This draft PR specifies the ESM Phase Imports proposal, supporting JS and Wasm module representations supported in import(), new Worker() and serialization.

Background

The Phase 3 WebAssembly ESM Integration and the Stage 3 Source Phase Imports Proposal landed previously in #10380.

This PR extends these to support the Stage 2.7 ESM Phase Imports Proposal.

As well as relying on the ESM Phase Imports spec, this spec also relies on the WebAssembly ESM Integration PR WebAssembly/esm-integration#106.

Summary of the Proposal

The ESM Phase Imports proposal specifies a source phase for JavaScript modules - i.e. while we have support for import source mod from './mod.wasm' today, it is extending that support to JavaScript via import source mod form './mod.js' having a higher-order module representation in JavaScript supporting a ModuleSource object like WebAssembly's WebAssembly.Module object.

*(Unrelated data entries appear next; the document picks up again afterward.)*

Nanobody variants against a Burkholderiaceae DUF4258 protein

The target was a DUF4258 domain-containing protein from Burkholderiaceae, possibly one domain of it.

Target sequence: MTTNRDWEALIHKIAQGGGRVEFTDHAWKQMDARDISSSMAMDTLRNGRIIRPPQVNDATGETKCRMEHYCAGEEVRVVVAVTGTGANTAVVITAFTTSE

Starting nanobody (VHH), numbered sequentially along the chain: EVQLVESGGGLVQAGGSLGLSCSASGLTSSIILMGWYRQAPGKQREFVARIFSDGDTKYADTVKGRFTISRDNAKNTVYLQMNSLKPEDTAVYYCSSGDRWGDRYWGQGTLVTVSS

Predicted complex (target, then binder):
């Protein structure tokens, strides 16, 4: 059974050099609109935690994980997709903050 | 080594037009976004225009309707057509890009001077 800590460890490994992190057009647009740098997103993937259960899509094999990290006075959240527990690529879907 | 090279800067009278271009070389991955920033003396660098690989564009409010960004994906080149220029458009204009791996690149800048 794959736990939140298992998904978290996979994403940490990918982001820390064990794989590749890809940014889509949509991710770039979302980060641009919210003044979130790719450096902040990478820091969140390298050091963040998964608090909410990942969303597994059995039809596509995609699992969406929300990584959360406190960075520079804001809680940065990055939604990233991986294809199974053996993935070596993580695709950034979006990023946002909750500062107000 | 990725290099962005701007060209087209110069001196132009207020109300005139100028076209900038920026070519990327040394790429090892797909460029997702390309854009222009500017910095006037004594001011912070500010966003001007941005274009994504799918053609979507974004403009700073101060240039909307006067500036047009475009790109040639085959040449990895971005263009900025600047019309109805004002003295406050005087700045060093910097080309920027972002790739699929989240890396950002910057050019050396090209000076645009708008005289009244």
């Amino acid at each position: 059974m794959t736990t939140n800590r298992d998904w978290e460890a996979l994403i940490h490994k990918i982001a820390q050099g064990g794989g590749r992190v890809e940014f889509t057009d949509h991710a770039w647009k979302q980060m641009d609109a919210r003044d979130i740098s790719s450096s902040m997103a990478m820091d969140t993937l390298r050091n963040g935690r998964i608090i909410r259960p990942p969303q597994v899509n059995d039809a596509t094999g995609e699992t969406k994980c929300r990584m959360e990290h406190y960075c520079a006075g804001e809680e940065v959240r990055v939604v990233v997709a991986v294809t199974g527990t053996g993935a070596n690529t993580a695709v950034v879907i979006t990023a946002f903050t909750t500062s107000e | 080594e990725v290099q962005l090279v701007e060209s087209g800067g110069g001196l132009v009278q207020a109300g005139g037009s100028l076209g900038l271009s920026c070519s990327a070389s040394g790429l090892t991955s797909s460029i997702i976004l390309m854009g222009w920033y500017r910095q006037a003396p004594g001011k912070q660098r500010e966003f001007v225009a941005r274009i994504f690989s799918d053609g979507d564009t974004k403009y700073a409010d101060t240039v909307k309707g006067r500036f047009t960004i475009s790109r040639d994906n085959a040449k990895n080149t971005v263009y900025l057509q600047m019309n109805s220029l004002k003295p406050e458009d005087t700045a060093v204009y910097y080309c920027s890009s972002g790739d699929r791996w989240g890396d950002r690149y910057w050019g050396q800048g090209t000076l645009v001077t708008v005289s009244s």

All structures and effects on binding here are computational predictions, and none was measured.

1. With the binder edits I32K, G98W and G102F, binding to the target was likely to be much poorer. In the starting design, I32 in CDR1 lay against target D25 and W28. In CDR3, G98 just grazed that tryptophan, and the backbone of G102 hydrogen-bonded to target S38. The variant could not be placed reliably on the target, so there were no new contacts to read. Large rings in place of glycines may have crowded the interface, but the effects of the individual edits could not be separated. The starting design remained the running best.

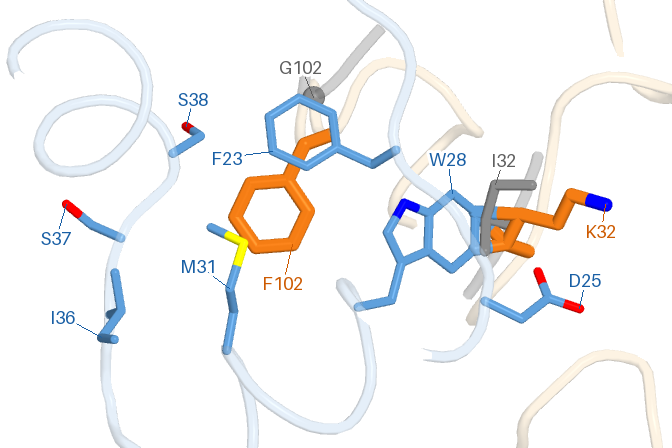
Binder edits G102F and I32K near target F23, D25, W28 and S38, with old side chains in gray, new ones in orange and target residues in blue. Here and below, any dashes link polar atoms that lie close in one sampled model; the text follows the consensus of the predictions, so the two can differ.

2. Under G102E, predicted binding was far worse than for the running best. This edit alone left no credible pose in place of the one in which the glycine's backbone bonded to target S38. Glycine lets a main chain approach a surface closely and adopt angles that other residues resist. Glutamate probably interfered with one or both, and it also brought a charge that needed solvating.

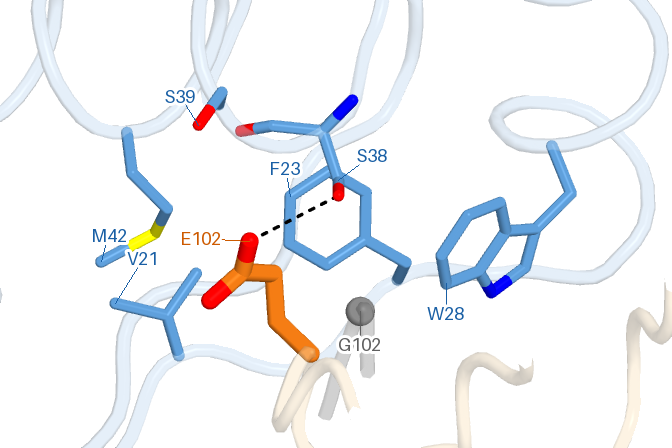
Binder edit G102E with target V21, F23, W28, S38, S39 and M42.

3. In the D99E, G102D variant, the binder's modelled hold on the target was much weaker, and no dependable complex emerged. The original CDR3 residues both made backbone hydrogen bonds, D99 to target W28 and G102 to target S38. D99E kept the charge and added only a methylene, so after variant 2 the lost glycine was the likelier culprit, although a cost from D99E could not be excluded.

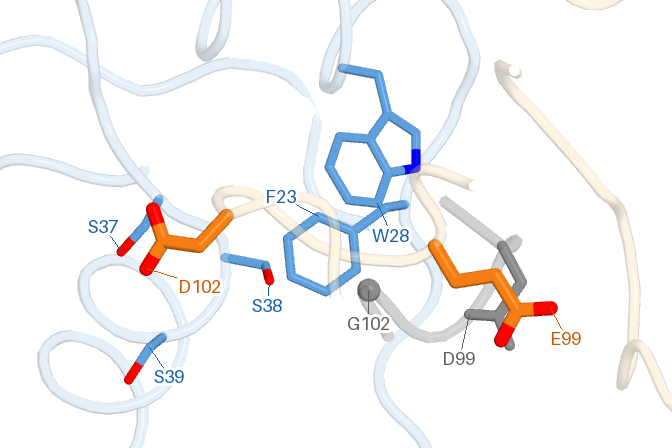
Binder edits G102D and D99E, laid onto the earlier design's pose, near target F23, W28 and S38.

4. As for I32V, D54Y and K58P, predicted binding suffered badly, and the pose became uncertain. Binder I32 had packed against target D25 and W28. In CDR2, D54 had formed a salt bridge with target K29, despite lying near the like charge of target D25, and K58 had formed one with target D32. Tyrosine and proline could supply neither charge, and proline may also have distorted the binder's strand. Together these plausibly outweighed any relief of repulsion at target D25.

Further, the goal in the TC39 module harmony effort is for source phase imports to also form the basis of module declarations and module expressions such that this same ModuleSource object can also be the runtime representation for module foo { export var bar = 5; } inline modules.

Given one of these modules mod, either imported in its source phase, or defined as an inline module, the ESM Phase Imports proposal is designed to support the following use cases:

  • Support in serialization and structured clone: postMessage(mod), structuedClone(mod)
  • Support in dynamic import: import(mod)
  • Support in worker construction: new Worker(mod)

This specification specifies all of the above for both WebAssembly.Module and the new JavaScript ModuleSource representation specified in the ESM Phase Imports proposal.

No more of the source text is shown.